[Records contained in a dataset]
::::::::::

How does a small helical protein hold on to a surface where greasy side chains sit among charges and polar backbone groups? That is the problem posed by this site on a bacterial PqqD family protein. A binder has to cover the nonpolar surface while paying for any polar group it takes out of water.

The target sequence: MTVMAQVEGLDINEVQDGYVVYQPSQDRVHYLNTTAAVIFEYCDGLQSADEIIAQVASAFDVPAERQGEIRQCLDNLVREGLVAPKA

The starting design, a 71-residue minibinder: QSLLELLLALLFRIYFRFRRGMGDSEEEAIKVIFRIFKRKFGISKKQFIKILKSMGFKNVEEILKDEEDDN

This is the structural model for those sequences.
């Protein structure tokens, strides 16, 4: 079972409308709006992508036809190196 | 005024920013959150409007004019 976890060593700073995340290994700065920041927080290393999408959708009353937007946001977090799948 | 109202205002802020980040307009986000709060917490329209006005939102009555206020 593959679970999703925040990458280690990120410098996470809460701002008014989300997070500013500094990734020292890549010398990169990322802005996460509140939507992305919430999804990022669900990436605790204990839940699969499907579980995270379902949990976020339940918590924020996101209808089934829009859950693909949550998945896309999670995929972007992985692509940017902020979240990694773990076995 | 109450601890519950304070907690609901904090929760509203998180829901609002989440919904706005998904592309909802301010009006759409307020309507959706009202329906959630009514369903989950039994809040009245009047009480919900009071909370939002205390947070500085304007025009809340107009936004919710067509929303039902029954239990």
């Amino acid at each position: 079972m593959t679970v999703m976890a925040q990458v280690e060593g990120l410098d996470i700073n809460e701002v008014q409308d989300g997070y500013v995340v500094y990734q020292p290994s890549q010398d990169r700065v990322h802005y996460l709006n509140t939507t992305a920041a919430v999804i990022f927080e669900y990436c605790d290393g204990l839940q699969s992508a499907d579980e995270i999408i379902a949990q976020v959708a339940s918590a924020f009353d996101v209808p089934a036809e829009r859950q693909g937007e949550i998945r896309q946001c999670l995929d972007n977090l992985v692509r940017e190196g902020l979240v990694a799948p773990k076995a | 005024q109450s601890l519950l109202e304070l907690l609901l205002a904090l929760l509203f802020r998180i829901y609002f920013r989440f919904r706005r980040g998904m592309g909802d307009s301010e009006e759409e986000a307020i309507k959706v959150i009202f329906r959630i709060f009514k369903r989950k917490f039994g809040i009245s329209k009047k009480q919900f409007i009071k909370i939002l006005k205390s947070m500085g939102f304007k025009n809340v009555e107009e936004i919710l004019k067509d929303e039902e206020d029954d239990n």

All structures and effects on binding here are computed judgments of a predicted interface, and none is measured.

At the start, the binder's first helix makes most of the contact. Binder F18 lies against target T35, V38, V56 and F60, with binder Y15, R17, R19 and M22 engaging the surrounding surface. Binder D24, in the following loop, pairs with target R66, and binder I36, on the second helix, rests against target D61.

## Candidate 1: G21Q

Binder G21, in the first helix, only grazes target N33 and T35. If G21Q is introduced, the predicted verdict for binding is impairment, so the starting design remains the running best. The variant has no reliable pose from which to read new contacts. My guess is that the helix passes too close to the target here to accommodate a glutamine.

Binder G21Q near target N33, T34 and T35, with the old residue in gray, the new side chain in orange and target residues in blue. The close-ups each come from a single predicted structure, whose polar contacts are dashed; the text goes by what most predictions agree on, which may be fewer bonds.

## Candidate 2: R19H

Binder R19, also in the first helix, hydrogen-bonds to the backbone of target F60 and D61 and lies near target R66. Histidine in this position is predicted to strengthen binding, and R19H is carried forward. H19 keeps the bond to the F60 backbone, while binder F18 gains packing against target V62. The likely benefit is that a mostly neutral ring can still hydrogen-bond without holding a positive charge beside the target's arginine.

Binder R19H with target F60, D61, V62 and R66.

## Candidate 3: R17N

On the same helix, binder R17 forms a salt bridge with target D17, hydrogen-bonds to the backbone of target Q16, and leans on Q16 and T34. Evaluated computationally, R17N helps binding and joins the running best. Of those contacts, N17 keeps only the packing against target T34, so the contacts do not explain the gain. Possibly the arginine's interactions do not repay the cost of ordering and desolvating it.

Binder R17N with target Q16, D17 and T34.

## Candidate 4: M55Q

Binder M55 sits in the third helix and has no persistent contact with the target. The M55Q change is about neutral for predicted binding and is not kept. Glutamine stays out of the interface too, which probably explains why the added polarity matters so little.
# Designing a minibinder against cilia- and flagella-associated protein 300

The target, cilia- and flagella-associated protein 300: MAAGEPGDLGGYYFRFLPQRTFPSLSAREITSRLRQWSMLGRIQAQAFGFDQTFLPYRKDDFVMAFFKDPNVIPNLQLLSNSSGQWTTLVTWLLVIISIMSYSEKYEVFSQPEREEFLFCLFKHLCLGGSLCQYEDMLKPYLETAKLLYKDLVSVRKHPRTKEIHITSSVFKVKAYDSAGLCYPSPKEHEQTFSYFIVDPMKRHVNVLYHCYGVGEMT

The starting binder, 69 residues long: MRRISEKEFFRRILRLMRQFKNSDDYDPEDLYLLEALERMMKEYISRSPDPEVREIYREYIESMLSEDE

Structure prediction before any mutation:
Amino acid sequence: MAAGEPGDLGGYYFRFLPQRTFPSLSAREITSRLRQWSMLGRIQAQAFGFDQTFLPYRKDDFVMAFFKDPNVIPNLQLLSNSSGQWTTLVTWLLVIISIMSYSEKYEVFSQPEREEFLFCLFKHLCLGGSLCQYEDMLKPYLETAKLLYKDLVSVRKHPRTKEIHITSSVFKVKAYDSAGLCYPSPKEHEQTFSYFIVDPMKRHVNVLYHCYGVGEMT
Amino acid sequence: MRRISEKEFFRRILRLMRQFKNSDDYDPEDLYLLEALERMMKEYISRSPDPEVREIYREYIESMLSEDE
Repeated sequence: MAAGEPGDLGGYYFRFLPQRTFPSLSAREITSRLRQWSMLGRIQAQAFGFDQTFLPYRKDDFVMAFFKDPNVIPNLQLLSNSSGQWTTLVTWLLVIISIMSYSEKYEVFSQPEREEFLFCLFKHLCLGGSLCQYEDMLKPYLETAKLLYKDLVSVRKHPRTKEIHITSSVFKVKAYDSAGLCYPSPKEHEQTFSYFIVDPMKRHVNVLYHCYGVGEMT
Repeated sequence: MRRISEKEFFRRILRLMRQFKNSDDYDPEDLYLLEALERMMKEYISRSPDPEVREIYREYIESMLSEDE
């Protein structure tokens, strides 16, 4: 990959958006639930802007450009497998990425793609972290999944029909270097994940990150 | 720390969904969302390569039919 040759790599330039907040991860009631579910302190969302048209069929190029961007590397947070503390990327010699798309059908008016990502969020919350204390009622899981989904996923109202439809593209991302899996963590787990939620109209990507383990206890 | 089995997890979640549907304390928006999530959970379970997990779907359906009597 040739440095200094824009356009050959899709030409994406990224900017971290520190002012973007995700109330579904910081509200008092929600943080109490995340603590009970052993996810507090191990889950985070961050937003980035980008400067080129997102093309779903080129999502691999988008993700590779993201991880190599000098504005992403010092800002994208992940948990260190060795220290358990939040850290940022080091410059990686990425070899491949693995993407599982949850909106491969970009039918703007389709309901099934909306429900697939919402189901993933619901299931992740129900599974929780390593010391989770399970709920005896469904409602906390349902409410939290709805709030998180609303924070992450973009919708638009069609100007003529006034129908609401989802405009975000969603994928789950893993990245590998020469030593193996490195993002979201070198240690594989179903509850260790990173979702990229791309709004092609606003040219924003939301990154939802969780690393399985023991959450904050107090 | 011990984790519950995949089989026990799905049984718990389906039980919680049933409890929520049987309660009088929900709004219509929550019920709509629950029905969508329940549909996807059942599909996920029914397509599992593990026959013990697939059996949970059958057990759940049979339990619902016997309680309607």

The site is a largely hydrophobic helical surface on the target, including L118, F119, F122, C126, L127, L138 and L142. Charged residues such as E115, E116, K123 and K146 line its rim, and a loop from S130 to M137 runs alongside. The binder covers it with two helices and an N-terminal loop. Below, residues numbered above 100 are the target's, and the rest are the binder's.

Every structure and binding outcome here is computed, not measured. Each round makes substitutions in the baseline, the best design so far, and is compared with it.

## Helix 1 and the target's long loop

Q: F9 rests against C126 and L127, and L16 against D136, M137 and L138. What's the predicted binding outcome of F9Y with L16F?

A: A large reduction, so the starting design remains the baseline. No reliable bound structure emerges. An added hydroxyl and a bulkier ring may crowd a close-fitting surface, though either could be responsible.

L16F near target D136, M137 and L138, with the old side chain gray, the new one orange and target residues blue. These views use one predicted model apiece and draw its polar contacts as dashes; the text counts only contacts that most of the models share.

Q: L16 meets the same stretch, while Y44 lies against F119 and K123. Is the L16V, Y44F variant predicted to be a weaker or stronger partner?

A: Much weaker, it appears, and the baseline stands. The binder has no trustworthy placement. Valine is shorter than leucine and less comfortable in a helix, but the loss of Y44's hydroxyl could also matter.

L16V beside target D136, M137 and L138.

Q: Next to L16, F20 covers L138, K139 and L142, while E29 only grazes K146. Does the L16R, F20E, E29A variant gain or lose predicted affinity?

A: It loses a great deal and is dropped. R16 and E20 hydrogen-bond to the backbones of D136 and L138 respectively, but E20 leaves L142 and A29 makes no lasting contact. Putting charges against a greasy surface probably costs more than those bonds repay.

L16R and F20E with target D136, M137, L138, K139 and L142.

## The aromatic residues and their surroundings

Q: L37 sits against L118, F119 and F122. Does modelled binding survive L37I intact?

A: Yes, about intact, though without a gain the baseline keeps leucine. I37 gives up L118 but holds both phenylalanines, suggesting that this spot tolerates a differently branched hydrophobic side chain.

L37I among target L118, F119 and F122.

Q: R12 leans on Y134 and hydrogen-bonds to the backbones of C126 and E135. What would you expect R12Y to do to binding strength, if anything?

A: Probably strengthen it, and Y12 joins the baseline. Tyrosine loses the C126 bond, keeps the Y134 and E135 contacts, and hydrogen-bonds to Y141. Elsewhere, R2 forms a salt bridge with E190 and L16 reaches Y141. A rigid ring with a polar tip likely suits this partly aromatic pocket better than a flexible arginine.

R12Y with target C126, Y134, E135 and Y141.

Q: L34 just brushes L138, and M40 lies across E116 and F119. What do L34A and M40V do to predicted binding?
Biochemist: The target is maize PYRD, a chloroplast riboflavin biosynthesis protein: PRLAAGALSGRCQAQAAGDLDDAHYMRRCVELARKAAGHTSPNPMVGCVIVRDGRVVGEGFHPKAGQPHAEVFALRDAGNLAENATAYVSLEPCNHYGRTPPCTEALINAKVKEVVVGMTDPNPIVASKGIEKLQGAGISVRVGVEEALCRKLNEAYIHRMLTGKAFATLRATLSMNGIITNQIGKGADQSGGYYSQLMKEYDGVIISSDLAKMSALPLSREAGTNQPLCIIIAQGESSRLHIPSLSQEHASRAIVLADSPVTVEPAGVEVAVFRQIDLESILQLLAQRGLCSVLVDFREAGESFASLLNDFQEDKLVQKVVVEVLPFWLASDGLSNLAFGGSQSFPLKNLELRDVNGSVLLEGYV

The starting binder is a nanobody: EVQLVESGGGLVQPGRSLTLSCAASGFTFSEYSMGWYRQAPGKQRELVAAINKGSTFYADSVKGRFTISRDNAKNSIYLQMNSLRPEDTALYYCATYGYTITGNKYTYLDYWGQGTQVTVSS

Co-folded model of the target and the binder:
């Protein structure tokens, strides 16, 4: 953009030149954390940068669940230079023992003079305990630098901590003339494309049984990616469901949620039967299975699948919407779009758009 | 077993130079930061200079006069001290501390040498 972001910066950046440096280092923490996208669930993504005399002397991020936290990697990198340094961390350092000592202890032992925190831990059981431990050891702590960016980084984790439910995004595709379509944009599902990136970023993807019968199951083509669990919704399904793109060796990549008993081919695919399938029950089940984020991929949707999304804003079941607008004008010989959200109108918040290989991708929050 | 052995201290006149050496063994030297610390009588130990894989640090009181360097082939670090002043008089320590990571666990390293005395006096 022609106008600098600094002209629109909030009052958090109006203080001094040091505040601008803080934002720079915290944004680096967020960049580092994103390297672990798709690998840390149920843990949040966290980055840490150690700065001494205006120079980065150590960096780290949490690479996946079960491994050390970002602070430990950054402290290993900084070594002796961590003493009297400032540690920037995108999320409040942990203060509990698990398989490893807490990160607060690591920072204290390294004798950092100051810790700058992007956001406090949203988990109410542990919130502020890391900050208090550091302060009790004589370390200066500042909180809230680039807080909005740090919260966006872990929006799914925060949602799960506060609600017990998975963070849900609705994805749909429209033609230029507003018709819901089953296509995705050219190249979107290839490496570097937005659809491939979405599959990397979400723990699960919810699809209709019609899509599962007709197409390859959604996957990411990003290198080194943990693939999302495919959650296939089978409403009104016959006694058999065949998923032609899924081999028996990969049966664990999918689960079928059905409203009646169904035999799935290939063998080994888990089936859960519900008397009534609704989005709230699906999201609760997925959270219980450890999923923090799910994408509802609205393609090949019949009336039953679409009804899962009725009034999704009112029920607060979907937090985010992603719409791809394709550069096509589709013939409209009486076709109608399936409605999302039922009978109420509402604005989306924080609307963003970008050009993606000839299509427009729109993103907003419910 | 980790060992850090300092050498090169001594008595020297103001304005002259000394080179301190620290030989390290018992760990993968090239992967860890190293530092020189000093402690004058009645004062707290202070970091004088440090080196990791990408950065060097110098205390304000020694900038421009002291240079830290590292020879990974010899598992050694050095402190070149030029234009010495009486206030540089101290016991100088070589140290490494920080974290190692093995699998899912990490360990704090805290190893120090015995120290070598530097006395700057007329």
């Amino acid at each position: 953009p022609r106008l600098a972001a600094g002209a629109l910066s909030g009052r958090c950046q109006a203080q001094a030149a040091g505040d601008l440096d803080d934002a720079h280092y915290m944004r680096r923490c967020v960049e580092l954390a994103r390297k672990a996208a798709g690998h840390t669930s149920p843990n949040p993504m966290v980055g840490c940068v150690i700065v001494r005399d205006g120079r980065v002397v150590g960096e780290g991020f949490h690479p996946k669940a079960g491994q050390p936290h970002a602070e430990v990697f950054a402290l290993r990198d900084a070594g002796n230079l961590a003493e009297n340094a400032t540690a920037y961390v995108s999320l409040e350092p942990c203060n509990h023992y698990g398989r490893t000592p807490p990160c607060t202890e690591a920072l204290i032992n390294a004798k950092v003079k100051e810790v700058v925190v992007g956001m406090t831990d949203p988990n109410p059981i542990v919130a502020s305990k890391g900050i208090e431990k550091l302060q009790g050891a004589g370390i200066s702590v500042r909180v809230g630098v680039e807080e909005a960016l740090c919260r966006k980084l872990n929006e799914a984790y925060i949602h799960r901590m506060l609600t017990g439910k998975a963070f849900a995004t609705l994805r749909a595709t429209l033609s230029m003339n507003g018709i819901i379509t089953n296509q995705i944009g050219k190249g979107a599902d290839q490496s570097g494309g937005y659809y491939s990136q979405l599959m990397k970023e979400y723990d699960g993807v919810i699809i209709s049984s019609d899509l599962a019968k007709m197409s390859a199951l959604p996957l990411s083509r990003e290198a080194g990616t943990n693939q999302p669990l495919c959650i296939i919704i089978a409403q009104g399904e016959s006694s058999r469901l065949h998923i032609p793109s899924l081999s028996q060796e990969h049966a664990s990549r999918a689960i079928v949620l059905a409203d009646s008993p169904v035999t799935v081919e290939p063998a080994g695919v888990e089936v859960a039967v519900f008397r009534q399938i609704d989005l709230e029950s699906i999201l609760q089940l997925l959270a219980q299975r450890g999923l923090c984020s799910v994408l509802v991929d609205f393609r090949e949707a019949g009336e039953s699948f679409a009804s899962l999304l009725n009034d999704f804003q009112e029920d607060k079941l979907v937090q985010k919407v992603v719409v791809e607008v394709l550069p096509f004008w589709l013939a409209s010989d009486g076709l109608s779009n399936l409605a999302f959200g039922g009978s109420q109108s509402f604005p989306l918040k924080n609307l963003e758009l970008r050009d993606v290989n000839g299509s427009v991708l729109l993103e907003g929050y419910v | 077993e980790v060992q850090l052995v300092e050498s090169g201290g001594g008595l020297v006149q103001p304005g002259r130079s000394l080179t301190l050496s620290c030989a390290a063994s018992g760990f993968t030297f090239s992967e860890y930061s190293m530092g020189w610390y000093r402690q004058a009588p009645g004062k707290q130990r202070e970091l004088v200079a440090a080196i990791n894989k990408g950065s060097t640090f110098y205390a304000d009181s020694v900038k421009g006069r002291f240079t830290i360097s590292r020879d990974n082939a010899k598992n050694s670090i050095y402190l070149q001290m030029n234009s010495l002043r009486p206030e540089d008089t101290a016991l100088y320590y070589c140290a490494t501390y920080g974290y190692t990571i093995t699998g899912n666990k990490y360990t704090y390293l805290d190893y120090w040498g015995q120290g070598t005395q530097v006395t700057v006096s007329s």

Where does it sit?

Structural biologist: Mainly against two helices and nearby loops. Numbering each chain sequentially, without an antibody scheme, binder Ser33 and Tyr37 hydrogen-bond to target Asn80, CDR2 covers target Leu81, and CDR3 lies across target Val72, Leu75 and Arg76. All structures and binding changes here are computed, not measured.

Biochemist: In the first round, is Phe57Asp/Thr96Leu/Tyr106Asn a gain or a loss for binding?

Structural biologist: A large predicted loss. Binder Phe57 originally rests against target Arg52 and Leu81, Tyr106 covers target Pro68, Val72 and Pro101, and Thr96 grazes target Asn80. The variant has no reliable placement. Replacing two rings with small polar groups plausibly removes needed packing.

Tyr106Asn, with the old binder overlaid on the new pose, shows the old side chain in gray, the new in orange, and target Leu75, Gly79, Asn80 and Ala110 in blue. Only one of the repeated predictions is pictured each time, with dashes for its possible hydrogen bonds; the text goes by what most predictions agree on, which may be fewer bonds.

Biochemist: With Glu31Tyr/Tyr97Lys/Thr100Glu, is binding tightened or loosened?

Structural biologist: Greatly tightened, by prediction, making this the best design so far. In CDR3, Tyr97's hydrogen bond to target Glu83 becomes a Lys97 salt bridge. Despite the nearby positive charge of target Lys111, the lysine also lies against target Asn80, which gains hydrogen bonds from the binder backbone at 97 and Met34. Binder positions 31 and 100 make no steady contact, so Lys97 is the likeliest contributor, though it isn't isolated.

::::::::::

§ **Work item**: Begin with the line above that has "The starting design, a" and continue through the line that has "This is the", setting each one down exactly. Stop there.

§ **Reply to the exercise**:
The starting design, a 71-residue minibinder: QSLLELLLALLFRIYFRFRRGMGDSEEEAIKVIFRIFKRKFGISKKQFIKILKSMGFKNVEEILKDEEDDN

This is the structural model for those sequences.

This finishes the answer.